Llama 3 is released under the Llama 3 Community License. Accept the license and ensure your usage complies with the terms. When deploying via vLLM, use a valid Hugging Face token to download weights at runtime.

Sealos (https://sealos.io) is a cloud operating system that makes Kubernetes accessible. For RAG, it gives you:

  • One-click app deployments (Milvus, your API) via Launchpad
  • Built-in object storage, secrets, domain/SSL management
  • GPU scheduling for LLM inference
  • Multi-tenant workspaces and clear cost boundaries
  • GitOps and YAML support for teams that prefer IaC

This means faster iterations, fewer moving parts, and production-grade reliability without a DevOps marathon.

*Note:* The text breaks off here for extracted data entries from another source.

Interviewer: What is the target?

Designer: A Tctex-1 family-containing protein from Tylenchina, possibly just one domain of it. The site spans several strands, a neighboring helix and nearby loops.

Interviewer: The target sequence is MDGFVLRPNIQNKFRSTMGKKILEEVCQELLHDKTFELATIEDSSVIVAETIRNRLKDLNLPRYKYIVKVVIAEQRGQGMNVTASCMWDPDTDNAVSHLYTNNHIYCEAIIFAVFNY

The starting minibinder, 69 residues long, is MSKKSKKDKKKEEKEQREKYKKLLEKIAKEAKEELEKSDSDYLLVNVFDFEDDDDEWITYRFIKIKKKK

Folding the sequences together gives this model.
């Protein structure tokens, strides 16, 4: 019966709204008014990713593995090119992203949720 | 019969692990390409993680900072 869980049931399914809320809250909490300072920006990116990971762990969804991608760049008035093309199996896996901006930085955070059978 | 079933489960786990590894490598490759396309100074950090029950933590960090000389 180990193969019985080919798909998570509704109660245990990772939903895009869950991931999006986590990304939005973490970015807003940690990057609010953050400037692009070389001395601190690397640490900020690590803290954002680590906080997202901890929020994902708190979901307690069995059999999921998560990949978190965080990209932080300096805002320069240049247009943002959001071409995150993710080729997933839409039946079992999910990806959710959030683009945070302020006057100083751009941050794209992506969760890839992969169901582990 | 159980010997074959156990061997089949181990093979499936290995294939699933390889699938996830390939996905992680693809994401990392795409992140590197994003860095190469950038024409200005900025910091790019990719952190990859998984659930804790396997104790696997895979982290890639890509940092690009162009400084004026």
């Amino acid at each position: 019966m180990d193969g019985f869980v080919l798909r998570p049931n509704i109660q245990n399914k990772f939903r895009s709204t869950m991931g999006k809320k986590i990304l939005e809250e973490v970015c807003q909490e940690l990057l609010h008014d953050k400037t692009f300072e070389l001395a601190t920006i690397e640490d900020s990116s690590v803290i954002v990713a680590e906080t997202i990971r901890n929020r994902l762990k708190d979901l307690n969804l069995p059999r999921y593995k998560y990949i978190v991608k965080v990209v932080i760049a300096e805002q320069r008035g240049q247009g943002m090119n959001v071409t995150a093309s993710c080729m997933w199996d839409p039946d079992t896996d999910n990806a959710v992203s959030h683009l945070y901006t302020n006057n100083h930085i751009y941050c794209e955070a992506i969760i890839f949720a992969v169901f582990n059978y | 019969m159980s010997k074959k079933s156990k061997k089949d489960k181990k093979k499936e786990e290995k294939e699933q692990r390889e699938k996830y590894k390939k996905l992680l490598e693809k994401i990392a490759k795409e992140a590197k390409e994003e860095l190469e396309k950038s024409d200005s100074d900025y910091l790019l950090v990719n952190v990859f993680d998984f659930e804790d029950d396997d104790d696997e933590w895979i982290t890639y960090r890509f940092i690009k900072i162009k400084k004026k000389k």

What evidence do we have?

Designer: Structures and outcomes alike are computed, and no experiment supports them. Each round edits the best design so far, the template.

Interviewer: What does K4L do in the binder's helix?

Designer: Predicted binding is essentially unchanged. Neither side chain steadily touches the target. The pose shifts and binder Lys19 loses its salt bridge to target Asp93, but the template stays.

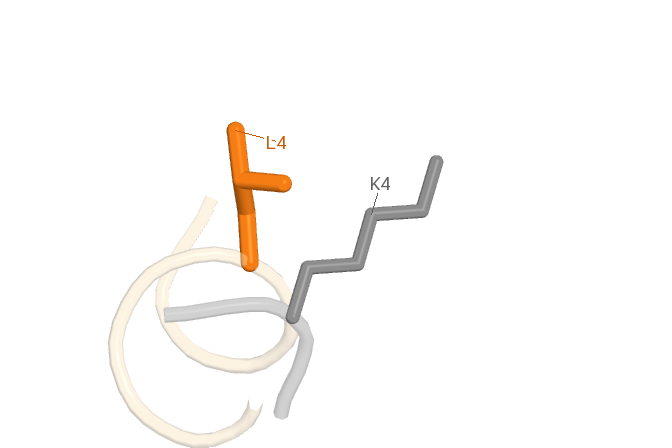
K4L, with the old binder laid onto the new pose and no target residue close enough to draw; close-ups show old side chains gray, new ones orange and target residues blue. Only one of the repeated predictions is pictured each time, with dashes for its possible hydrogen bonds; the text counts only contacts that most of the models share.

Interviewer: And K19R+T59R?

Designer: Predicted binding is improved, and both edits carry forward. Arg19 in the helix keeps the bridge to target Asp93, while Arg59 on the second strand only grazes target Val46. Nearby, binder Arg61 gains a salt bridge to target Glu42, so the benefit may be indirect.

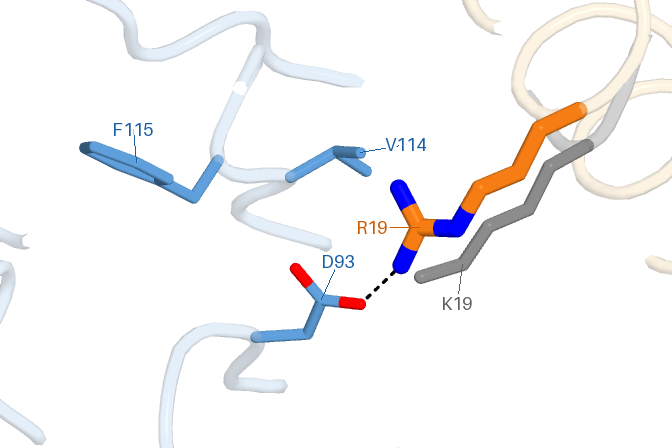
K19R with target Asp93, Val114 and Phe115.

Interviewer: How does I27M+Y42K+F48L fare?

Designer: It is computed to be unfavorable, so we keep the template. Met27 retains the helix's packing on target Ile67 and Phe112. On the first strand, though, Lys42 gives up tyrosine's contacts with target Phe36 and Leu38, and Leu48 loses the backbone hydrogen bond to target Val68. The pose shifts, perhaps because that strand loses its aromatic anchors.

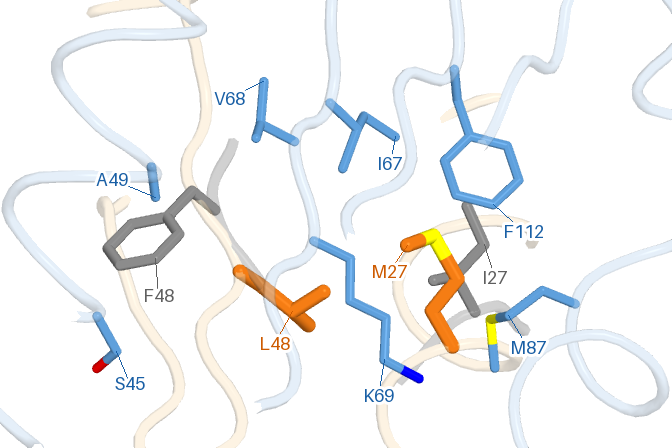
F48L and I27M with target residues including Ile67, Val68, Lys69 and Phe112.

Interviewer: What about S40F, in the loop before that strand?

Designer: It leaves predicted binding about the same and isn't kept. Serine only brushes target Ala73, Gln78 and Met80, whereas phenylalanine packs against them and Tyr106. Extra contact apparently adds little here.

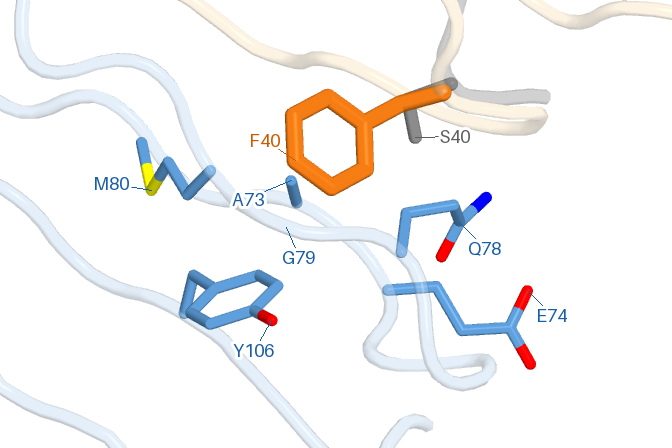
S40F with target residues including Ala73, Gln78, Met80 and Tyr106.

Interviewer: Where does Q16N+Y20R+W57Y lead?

You built a fully functional RAG pipeline:

  • Indexed your documents into Milvus with high-quality embeddings
  • Deployed Llama 3 inference via vLLM on GPU
  • Exposed a FastAPI service that performs retrieval and grounded generation
  • Deployed everything on Sealos for an integrated, scalable setup

Key takeaways:

  • RAG is the most practical way to inject domain knowledge into LLMs while reducing hallucinations
  • Milvus provides fast and scalable vector search; choose the right index and embedding model
  • Llama 3 offers strong open-source generation; pair with vLLM for performant serving
  • Sealos simplifies deployment, scaling, and operations so you can focus on product features

Next steps:

  • Add re-ranking for improved retrieval quality
  • Implement response caching and analytics
  • Expand your document loaders (PDF parsing, HTML cleaning, S3 ingestion)
  • Harden security and observability for enterprise environments

With this foundation, you can confidently ship AI assistants that are accurate, auditable, and fast—powered by your data and deployed on a platform designed for cloud-native AI workloads.